• **AIM OF THE EXERCISE**
Find the line containing "Designer: It is predicted to be beneficial" in the records below. Copy exactly that line and each one after it, ending at the line containing "Interviewer: How does", and nothing more.

• **TASK DATA**
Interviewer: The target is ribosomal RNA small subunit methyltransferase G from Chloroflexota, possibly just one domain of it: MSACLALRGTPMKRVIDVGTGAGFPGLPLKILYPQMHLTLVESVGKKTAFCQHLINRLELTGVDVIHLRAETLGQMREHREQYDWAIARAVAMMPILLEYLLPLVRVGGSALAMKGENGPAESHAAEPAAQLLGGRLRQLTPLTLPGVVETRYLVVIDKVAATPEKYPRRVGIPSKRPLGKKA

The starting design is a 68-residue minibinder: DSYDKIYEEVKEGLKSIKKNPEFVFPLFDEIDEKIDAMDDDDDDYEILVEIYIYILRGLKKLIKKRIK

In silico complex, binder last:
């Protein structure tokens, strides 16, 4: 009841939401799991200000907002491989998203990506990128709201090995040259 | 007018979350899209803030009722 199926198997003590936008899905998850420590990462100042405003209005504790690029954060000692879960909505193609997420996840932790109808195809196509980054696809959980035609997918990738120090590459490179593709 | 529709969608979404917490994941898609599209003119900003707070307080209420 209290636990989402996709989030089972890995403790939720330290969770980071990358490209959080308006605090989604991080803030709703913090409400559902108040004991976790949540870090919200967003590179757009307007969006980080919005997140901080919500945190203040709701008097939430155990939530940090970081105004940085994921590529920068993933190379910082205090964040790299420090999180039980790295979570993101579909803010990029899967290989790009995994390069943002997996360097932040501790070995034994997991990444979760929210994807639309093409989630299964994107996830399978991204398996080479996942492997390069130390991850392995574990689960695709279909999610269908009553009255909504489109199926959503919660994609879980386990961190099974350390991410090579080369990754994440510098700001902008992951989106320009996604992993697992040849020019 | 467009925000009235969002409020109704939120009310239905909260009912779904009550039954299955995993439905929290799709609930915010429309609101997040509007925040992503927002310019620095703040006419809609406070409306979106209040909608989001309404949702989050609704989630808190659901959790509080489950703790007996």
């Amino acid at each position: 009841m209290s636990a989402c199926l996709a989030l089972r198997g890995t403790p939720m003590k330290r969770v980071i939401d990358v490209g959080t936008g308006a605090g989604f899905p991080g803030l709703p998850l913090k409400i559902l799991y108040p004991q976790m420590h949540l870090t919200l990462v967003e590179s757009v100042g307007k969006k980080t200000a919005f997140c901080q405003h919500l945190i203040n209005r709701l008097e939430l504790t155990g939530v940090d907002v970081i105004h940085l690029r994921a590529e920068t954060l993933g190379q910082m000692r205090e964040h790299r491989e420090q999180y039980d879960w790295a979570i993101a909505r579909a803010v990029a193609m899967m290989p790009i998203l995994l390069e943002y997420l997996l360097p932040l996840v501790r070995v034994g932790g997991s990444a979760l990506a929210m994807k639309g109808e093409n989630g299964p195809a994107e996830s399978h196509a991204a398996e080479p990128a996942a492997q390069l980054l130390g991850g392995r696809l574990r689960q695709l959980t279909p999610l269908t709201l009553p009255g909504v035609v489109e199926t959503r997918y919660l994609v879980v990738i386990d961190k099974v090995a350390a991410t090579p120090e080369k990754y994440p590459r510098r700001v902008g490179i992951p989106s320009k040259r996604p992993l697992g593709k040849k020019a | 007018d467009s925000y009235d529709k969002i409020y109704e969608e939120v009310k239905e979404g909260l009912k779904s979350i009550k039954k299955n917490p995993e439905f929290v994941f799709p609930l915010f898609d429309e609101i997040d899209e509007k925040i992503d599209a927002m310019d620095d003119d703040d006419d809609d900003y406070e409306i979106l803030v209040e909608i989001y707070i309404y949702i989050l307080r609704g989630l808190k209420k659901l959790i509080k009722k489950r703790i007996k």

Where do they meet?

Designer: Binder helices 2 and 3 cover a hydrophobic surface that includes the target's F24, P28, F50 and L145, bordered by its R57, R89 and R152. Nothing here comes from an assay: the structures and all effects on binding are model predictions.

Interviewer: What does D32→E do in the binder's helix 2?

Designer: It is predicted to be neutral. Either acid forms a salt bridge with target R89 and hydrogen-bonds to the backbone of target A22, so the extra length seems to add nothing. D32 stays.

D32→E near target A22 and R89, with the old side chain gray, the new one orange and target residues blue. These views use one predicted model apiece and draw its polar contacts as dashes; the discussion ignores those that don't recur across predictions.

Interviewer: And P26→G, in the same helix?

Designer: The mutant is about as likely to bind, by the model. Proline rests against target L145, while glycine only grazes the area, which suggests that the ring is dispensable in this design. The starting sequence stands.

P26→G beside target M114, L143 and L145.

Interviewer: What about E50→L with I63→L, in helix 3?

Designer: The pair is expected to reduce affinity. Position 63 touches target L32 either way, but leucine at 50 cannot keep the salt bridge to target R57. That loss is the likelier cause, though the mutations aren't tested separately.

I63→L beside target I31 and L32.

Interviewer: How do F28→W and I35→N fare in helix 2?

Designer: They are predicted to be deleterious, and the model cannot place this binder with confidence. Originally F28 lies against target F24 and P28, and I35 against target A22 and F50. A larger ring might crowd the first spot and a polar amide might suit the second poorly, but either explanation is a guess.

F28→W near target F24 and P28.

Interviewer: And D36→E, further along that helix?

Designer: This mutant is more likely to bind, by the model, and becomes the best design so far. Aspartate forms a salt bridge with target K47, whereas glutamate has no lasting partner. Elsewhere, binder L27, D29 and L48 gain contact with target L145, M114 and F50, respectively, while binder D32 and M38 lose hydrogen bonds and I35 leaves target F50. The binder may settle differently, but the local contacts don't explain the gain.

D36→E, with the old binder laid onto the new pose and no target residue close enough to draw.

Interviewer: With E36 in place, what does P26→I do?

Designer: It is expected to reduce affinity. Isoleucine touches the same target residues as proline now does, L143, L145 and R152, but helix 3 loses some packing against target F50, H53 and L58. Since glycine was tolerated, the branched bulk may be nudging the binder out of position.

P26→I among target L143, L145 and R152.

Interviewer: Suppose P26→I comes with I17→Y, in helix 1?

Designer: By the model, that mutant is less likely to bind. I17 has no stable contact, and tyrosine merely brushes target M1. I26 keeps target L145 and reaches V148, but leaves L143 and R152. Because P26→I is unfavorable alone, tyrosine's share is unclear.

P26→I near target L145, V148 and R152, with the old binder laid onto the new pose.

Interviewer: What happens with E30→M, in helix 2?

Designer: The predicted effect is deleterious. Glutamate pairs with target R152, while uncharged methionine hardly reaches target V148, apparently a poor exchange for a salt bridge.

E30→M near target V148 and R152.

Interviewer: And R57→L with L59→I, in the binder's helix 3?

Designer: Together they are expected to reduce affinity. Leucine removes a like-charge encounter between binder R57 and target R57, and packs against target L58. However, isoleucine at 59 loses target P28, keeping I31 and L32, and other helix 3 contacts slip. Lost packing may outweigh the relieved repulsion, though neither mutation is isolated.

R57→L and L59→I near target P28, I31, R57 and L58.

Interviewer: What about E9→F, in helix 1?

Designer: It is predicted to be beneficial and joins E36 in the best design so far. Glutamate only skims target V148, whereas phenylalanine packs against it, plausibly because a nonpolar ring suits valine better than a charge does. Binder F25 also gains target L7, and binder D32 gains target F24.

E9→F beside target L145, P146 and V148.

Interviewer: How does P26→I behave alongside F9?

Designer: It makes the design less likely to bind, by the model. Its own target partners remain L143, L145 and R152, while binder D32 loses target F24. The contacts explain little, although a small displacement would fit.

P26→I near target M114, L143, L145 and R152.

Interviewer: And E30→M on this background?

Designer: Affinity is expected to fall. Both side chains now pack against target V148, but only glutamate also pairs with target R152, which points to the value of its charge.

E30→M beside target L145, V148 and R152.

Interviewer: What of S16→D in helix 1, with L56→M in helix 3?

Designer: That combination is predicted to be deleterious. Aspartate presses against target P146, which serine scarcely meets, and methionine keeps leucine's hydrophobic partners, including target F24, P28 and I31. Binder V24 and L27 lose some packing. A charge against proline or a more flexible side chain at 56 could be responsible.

• **WORKED SOLUTION**
Designer: It is predicted to be beneficial and joins E36 in the best design so far. Glutamate only skims target V148, whereas phenylalanine packs against it, plausibly because a nonpolar ring suits valine better than a charge does. Binder F25 also gains target L7, and binder D32 gains target F24.

E9→F beside target L145, P146 and V148.

Interviewer: How does P26→I behave alongside F9?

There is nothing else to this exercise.